Multiplex 25


- É a paz retrógrada, como muito bem disse o João Paulo Sousa.
- E o essencial fica dito com isso, também acho que sim. E contudo...
- Contudo?..
- Penso naquela sessão do clube de leitura ou lá que é aquilo, em que discutem Madame Bovary. Não será por acaso que o livro é Madame Bovary: a mulher sem saída, que procurou alguma coisa em vez de suportar sem mais uma infelicidade baça.
- Mas achas que para aqueles personagens há qualquer coisa de idêntico ao sem saída da Madame Bovary?
- Acho que para aqueles personagens não há nada que objectivamente seja sem saída, mas cada um deles tem de descobrir e traçar os seus limites. E onde há limites, e há-os sempre, há uma estrada que é sem saída.
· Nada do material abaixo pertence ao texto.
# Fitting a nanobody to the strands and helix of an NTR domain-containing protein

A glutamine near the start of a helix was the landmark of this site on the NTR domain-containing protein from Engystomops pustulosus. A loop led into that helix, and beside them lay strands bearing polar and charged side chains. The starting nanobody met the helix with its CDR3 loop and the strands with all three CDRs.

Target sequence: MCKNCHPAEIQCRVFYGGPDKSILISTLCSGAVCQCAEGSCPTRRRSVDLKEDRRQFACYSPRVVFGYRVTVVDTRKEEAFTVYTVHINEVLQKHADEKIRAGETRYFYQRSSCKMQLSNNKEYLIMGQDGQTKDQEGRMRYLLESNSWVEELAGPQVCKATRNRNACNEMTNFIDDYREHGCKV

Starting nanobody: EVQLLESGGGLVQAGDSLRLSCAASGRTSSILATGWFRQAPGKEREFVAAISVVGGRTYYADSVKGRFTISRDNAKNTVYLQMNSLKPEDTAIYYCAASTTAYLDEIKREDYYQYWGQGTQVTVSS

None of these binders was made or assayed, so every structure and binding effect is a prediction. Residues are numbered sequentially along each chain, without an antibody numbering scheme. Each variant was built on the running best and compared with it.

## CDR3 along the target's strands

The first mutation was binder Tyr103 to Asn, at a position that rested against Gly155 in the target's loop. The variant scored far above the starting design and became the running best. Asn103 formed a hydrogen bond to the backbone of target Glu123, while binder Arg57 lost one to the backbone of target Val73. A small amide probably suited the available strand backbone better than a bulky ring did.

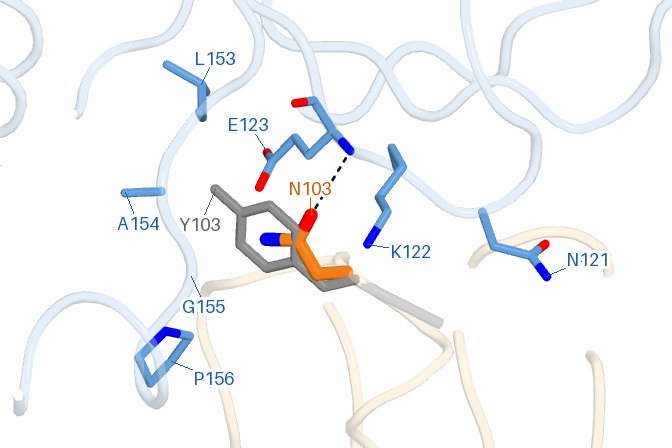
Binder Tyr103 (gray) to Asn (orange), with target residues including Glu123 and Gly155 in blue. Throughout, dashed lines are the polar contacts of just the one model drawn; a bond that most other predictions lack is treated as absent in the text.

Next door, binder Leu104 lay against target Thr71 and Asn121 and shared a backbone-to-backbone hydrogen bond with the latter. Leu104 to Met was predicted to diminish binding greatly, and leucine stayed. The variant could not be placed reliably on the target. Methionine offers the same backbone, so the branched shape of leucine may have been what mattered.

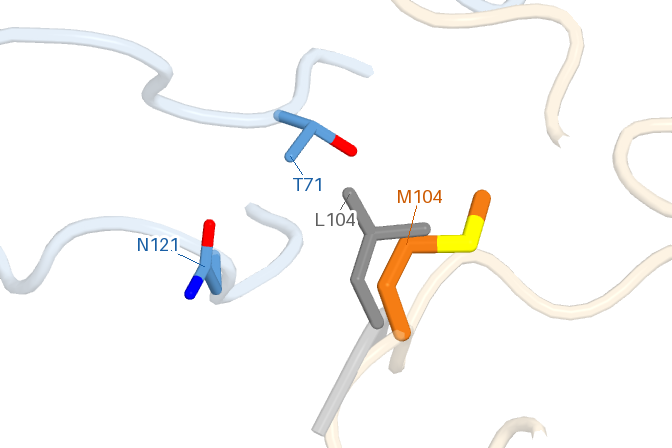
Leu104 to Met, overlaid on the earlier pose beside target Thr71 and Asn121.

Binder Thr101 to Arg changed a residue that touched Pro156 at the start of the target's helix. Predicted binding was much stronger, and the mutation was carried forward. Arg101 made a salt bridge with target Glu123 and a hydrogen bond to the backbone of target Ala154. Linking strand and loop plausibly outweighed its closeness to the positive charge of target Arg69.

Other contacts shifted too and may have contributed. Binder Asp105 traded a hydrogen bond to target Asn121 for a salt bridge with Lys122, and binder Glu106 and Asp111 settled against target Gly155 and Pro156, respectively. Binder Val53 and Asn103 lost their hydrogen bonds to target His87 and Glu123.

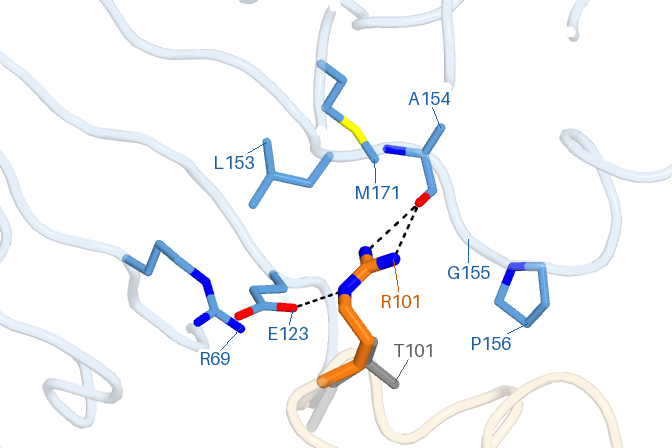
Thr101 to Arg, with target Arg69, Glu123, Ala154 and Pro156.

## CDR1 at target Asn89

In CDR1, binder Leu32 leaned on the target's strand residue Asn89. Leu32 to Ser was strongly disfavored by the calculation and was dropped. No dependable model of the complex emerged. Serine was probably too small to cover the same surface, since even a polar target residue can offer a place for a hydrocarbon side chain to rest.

- Isso é que é metafísica rodoviária, Luís! Tudo se resumo a escolher o beco sem saída em que queremos envelhecer e morrer, é isso?
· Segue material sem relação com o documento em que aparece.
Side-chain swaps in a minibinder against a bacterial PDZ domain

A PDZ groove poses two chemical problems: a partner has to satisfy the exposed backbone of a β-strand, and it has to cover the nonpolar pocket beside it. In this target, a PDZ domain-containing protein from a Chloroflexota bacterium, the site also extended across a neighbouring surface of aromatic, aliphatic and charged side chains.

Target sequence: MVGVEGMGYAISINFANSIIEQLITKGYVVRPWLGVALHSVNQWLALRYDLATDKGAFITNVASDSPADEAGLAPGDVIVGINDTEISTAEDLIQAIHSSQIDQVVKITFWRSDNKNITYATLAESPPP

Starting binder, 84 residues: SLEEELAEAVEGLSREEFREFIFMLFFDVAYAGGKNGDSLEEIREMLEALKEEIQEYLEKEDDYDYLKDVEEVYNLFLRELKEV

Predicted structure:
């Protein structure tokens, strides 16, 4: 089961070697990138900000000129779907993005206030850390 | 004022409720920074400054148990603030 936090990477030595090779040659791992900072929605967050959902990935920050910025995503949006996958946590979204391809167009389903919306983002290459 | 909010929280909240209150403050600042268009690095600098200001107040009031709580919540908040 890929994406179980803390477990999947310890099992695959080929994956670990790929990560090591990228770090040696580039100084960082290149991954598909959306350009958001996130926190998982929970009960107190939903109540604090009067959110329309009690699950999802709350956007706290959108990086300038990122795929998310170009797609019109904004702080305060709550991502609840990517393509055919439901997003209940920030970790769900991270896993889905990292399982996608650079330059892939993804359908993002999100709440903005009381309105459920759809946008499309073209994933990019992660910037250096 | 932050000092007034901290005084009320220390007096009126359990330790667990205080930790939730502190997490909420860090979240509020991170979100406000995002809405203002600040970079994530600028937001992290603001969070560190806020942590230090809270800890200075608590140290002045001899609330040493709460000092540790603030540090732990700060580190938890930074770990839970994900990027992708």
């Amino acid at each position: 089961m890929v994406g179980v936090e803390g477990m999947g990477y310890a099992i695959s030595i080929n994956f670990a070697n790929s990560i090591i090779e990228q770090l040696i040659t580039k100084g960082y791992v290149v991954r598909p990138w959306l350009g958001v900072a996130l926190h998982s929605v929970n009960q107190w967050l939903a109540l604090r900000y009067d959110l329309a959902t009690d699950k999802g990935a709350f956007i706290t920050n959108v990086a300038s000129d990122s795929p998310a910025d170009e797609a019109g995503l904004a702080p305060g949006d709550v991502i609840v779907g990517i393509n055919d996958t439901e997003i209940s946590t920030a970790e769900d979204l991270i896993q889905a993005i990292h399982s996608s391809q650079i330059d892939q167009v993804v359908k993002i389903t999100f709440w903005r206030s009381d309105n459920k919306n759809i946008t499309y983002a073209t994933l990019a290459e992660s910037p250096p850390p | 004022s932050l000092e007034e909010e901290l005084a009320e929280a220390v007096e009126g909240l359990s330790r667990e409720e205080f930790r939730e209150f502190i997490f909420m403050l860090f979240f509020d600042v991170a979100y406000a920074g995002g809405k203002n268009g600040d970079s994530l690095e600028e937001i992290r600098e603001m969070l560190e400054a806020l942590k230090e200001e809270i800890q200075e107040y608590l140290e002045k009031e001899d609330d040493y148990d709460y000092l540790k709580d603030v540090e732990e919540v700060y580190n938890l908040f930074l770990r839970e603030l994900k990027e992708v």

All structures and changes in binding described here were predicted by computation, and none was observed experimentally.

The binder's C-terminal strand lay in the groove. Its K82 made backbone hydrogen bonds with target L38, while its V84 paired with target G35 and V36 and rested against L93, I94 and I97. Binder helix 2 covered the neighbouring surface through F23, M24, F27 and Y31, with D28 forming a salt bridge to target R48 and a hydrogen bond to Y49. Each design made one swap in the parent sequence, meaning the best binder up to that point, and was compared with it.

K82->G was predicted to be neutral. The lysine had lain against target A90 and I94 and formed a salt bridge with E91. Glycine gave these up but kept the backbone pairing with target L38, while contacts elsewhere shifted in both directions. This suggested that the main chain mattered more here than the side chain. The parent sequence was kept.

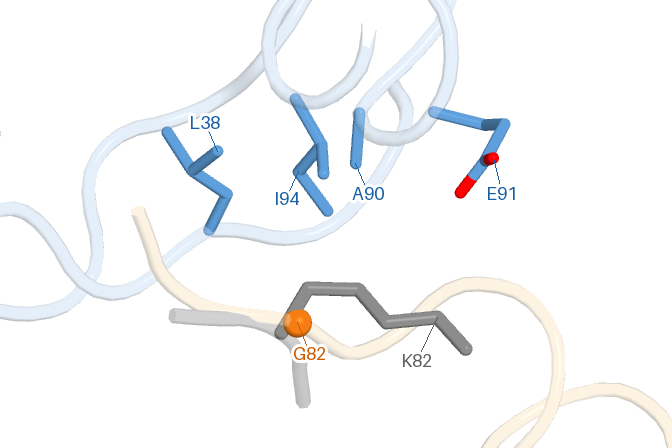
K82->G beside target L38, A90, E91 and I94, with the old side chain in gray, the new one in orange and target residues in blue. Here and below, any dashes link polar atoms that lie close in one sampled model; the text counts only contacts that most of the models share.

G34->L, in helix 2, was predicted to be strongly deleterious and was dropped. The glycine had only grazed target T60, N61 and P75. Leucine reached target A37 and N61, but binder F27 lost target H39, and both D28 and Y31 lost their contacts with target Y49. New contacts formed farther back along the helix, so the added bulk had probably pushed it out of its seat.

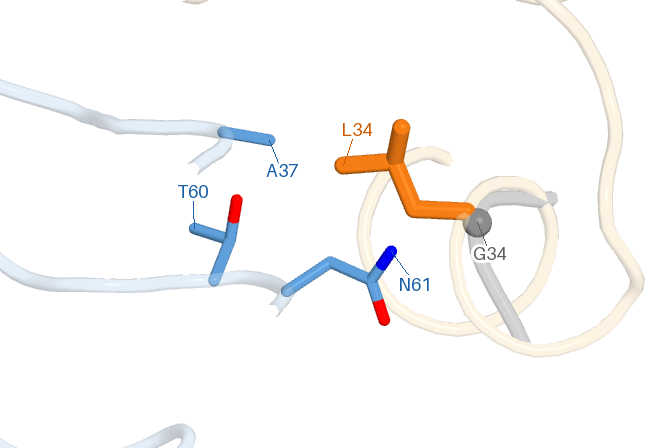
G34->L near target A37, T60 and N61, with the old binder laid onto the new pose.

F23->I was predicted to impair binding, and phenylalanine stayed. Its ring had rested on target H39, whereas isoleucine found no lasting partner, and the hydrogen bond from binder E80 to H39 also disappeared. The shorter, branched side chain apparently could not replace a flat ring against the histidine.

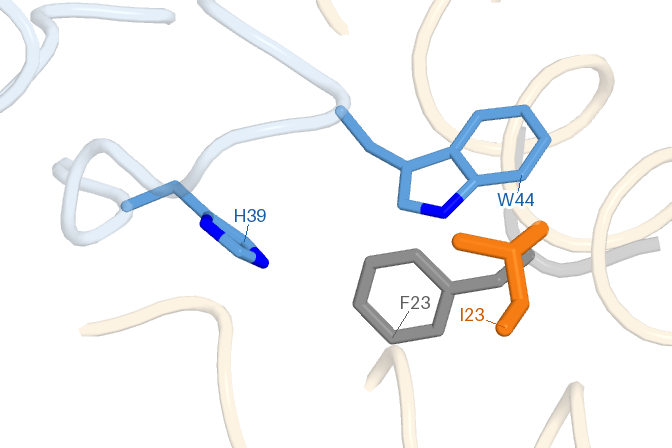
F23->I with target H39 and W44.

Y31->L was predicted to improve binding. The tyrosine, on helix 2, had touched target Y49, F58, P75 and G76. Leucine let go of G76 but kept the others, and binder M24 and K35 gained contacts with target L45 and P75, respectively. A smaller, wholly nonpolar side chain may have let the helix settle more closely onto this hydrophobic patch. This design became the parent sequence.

- Se não for escolher, pelo menos aceitar o que nos calhou. Porque se pode sempre recusar. Em Madame Bovary há o óbvio empecilho do tédio pequeno-burguês e a dependência económica dela. Aqui não. Mas as coisas não melhoram substancialmente, pelo menos naquela parte em que se deseja uma coisa diferente.
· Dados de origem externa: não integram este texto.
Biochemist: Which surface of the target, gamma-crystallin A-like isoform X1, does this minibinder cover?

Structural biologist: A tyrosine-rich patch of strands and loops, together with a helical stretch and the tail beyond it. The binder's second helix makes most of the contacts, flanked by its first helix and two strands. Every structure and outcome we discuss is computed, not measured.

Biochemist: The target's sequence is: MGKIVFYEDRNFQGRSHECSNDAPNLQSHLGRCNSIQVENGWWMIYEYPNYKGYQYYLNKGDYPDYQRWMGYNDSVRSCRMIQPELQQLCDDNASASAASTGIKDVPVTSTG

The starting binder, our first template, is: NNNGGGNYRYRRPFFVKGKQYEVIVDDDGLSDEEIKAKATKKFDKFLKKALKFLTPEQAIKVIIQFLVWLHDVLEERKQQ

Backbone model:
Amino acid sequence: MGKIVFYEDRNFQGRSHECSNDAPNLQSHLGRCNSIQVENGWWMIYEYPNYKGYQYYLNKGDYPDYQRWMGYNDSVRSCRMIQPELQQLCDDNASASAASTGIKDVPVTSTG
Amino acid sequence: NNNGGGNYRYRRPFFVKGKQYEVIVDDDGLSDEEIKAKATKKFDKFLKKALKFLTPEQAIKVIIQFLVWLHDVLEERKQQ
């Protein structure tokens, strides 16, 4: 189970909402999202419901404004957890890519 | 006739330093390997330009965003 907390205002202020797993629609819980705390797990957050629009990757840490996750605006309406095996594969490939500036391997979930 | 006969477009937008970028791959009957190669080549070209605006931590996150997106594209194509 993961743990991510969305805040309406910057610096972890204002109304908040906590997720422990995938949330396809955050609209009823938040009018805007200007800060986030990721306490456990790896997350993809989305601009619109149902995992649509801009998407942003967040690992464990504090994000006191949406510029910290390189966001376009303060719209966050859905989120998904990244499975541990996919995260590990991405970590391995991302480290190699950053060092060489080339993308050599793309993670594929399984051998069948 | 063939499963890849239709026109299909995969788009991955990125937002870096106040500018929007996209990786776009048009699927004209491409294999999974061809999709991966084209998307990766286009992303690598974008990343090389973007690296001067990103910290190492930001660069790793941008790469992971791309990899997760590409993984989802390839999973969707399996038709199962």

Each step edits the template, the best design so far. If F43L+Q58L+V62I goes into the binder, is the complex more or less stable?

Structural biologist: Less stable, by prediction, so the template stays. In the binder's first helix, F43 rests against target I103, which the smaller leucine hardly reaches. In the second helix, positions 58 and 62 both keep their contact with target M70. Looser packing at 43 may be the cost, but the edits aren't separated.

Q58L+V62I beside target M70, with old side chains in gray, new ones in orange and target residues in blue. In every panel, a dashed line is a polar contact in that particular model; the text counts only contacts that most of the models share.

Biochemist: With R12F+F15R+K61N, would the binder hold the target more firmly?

- Estás a falar da outra vida? Do desejo ilusório de uma outra vida?
- Em parte. Lembras-te dele lhe dizer que a beleza é sobrevalorizada?
- E ela pensa que foi uma resposta estúpida, porque só uma pessoa que dá a beleza por adquirida pode dizer uma coisa dessas.
- Pois é o mesmo com a vidinha. E ninguém ali tem imaginação suficientemente realista para querer uma vida que possa ser a mesma vidinha noutro lado e com outras pessoas. A mesma vidinha, nada de diferente, só que noutro lado e com outras pessoas.
- São todos little children.
- O autor é que escusava de moralizar no fim. Mas isso também é próprio de little children. Se não moralizasse, seria, sei lá?..
- Carver?
- Por exemplo! Mas enfim: ele moraliza, a gente lê para cá disso.